Help me set up the matrices for this! I can solve it, but having a difficult time getting the matrix set up. A pharmacist mixes together three types of vitamin tablets. Each Tablet A contains, among other things, 12 mg of niacin and 10 I.U. of vitamin E. The amounts for a tablet B are 17mg and 13 IU and for tablet C are 22mg and 35 IU. How many of each tablet if there are total of 225 tablets with a total amount of 4075mg niacin and 4975IU?
count the tablets and the ingredients:
a + b + c = 225
12a + 17b + 22c = 4075
10a + 13b + 35c = 4975
Now just use your matrix tools.
To set up the matrices for this problem, we can define variables to represent the number of tablets of each type. Let's use the following variables:
Let x represent the number of tablets of type A.
Let y represent the number of tablets of type B.
Let z represent the number of tablets of type C.
Now, let's set up the equations based on the given information.
1) Niacin equation:
The total amount of niacin in the tablets can be found by multiplying the niacin content of each tablet by the number of tablets of that type and then summing them up. So we have the equation:
12x + 17y + 22z = 4075 (since the total niacin content is 4075mg)
2) Vitamin E equation:
Similar to the niacin equation, the total amount of vitamin E can be found by multiplying the vitamin E content of each tablet by the number of tablets of that type and then summing them up. So we have the equation:
10x + 13y + 35z = 4975 (since the total vitamin E content is 4975IU)

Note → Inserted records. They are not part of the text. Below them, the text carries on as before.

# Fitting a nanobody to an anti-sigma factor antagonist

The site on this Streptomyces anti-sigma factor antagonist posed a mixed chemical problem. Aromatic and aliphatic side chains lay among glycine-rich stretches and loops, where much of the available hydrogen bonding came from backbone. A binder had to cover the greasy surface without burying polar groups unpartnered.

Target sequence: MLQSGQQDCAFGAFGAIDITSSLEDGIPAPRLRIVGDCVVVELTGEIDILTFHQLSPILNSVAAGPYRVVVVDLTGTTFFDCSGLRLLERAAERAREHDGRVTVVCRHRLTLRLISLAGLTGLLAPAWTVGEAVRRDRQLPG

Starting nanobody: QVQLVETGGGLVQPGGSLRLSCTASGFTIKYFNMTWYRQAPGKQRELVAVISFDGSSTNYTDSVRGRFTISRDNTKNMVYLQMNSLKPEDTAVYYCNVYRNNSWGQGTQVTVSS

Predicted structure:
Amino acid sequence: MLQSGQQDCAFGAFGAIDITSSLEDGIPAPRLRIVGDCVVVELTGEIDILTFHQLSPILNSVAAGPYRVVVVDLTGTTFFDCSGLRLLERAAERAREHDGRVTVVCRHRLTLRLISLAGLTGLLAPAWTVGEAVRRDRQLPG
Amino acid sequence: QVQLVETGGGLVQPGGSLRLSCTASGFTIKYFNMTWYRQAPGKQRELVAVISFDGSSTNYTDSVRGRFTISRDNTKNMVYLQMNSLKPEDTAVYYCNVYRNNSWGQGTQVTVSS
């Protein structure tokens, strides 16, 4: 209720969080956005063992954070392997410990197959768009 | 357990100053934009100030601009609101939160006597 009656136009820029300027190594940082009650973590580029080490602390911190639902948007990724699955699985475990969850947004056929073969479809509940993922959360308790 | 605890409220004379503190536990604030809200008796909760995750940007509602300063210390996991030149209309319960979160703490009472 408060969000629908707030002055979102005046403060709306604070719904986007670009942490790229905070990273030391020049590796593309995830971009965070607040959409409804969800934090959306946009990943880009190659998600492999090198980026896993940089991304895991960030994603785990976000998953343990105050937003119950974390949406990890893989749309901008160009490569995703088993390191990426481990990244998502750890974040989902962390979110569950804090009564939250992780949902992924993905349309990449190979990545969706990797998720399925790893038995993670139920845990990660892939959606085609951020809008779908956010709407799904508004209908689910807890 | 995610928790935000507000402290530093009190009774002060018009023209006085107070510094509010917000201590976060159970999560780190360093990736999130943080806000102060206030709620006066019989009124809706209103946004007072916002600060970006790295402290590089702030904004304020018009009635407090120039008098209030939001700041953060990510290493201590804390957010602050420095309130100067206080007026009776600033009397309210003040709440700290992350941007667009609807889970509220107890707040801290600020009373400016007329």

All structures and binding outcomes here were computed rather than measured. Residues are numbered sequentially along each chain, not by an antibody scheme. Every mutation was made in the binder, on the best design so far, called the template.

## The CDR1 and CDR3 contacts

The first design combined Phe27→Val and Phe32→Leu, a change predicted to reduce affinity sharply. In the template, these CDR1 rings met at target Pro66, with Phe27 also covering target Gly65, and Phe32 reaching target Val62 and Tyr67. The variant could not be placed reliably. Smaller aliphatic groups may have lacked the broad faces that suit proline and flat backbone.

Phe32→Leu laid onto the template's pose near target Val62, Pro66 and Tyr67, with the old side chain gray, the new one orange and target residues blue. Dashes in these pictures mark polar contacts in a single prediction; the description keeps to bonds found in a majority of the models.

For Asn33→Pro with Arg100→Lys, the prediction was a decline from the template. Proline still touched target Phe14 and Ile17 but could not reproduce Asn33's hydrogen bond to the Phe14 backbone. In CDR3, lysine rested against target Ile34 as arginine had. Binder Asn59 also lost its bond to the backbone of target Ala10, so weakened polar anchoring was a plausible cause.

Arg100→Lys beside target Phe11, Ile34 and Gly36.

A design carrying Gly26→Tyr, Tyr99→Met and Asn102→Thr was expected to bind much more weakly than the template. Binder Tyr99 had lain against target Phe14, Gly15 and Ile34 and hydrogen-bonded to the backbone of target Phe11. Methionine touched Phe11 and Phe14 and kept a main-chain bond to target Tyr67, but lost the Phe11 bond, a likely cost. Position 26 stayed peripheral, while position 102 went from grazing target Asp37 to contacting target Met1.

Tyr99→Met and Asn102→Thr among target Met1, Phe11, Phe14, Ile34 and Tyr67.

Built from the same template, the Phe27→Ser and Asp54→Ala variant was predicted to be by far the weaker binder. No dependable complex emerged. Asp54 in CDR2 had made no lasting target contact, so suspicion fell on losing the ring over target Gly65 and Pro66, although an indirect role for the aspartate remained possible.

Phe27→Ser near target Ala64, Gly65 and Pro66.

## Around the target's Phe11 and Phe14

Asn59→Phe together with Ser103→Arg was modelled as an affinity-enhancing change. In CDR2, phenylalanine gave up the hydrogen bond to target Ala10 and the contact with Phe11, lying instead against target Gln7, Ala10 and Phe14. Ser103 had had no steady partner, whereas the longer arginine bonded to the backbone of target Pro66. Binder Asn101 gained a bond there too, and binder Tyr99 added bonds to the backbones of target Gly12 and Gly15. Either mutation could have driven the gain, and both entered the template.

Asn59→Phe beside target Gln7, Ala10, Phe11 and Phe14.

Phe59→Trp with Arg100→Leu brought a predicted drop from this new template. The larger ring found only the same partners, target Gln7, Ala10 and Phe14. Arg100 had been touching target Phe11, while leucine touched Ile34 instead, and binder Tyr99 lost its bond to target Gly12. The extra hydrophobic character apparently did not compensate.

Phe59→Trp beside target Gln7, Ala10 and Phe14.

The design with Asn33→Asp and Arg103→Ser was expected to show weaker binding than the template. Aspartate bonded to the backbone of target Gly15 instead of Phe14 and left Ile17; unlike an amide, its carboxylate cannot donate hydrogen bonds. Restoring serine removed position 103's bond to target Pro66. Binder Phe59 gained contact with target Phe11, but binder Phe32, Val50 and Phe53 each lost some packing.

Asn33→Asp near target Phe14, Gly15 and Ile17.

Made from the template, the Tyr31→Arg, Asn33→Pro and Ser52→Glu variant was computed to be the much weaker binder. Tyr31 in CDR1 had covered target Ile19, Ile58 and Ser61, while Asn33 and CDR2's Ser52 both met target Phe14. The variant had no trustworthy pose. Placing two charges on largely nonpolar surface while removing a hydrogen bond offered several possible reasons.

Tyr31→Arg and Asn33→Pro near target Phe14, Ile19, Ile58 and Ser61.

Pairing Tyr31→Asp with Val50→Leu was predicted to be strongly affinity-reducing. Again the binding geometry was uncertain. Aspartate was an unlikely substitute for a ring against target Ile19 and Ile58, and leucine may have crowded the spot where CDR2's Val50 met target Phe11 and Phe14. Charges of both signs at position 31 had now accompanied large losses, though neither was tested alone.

3) Total number of tablets equation:
The total number of tablets is given as 225, so we have the equation:
x + y + z = 225
Now that we have three equations, we can set up the matrix to solve for x, y, and z using matrix methods. The matrix equation will be of the form AX = B, where A is the coefficient matrix, X is the matrix of variables, and B is the matrix of constants.

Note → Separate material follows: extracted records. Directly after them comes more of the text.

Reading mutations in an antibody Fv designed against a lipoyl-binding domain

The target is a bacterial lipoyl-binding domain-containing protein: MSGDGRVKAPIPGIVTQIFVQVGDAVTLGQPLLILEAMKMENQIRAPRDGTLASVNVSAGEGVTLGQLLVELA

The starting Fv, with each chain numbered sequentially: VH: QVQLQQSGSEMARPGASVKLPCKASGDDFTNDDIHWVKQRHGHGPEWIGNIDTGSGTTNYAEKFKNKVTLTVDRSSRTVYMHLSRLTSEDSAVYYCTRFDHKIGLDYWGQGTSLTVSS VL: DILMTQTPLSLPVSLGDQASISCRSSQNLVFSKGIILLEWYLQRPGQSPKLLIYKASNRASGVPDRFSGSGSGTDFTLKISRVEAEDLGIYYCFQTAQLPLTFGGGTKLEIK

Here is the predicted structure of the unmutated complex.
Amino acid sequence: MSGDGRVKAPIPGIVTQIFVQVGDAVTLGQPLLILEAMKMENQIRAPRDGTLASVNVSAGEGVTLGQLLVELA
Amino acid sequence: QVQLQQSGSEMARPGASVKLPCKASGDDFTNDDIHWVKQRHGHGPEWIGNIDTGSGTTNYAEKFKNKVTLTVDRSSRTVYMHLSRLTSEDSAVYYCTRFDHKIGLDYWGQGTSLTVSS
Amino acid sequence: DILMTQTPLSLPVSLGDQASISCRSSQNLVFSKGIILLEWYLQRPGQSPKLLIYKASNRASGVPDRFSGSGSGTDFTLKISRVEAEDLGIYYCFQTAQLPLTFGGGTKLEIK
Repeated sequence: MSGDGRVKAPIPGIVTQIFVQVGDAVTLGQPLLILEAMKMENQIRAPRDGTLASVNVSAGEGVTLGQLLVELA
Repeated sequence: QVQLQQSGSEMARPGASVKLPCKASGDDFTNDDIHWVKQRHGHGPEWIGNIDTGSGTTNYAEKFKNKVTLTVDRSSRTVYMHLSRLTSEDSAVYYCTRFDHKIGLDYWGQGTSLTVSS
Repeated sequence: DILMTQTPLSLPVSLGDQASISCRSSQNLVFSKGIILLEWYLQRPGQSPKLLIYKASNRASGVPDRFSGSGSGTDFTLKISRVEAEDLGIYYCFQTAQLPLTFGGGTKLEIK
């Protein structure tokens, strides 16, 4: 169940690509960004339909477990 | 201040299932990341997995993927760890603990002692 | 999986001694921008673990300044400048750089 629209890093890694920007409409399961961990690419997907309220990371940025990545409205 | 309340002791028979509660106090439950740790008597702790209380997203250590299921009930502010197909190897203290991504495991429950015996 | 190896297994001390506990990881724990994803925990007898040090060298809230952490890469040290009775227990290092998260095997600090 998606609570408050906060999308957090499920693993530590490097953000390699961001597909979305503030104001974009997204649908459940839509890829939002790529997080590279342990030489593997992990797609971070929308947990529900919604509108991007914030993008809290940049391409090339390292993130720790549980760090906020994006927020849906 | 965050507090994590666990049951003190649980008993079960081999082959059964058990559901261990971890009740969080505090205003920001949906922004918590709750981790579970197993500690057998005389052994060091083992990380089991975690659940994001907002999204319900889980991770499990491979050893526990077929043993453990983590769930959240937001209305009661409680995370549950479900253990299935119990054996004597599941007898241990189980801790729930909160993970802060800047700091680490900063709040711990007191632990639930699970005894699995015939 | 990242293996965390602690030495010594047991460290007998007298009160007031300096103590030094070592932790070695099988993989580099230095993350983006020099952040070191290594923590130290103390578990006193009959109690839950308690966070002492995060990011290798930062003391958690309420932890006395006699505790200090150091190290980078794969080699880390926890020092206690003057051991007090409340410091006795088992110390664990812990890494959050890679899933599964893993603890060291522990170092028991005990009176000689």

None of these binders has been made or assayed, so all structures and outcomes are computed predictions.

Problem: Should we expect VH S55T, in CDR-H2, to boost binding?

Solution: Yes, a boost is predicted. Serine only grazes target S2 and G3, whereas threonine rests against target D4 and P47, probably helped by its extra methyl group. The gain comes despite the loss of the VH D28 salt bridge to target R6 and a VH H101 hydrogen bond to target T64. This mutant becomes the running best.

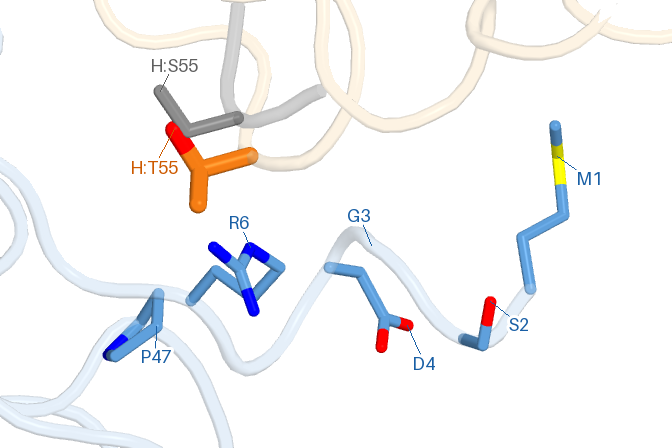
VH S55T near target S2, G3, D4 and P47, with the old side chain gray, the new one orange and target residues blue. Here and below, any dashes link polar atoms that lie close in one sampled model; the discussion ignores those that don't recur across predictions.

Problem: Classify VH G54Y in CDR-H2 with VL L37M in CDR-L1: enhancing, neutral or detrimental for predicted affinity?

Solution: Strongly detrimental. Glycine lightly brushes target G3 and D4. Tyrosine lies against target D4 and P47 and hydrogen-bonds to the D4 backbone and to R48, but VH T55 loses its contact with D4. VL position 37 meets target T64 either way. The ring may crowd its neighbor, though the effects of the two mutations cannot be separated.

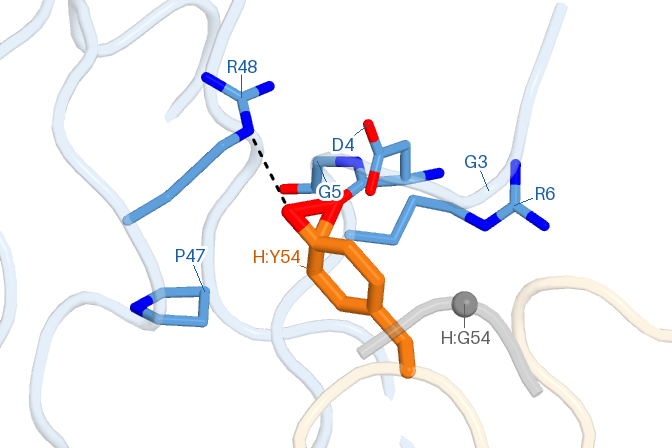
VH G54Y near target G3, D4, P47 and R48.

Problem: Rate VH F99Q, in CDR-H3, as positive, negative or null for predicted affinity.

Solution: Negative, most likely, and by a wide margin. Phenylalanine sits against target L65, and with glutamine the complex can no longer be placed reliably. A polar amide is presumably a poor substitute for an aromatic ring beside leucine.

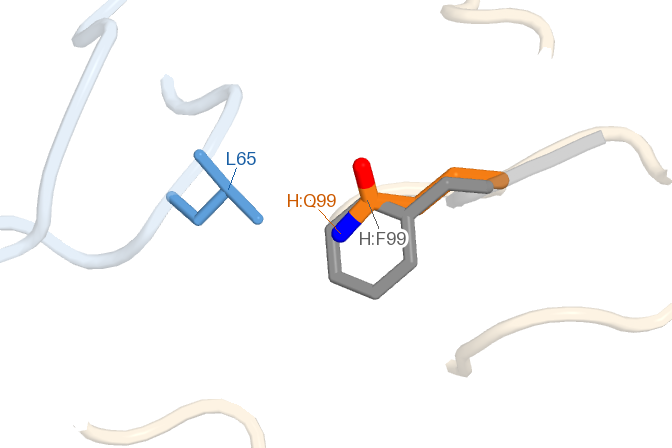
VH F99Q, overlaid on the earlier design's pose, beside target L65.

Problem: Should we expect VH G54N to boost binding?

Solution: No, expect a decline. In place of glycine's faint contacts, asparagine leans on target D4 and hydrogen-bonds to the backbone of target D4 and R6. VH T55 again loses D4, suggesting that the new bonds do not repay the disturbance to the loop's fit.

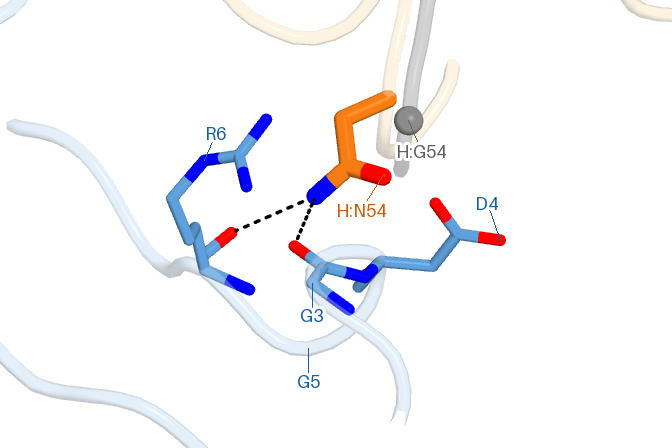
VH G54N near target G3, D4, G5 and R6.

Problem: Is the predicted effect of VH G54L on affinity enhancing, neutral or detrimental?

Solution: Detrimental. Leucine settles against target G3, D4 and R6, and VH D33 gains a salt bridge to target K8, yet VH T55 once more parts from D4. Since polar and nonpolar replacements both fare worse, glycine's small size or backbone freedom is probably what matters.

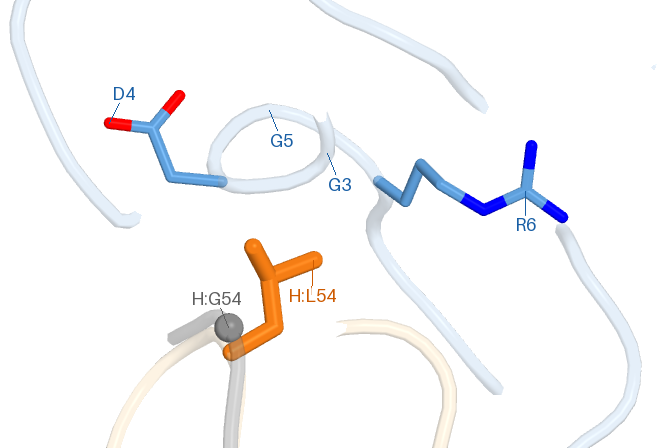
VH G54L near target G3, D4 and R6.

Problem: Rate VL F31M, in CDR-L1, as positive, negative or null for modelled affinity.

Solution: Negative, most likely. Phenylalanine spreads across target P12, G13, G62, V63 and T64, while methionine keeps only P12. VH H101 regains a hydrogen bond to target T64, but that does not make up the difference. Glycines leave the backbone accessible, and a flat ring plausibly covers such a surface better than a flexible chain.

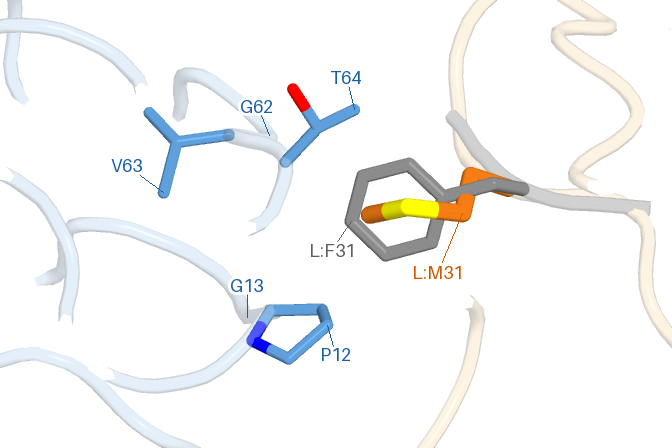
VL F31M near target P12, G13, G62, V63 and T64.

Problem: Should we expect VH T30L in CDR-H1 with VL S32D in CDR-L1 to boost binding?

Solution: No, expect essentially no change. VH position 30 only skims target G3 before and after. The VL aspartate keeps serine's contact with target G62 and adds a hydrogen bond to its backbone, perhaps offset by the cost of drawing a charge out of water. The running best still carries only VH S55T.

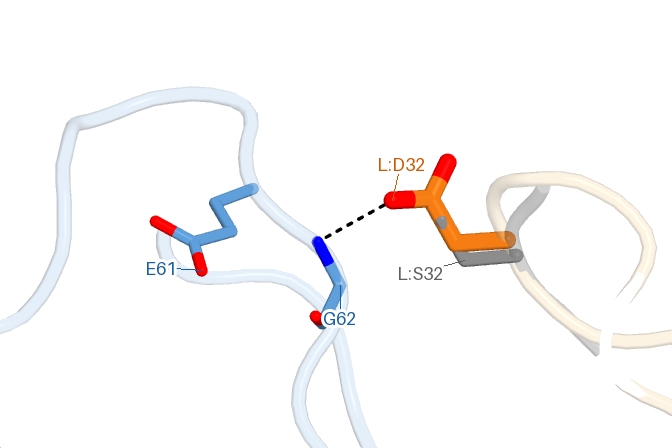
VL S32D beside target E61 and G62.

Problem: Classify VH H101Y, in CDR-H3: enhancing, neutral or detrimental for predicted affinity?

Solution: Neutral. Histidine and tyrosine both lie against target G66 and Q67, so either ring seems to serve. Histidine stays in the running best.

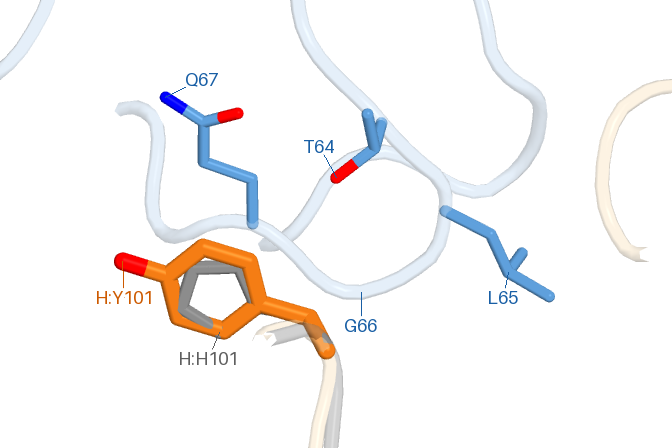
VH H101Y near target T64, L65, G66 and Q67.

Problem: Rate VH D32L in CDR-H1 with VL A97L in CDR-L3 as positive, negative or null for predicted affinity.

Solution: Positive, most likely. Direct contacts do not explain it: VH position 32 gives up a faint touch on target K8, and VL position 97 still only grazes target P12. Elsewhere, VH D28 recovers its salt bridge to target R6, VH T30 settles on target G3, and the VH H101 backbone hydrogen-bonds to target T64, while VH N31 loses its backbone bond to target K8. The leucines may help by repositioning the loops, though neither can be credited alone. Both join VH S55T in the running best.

The coefficient matrix A will be:
[12 17 22 ]
[10 13 35 ]
[ 1 1 1 ]
The matrix of variables X will be:
[ x ]
[ y ]
[ z ]
The matrix of constants B will be:
[ 4075 ]
[ 4975 ]
[ 225 ]
Now, you can solve the system of equations using matrix operations such as Gaussian elimination, inverse matrix, or matrix calculator to find the values for x, y, and z.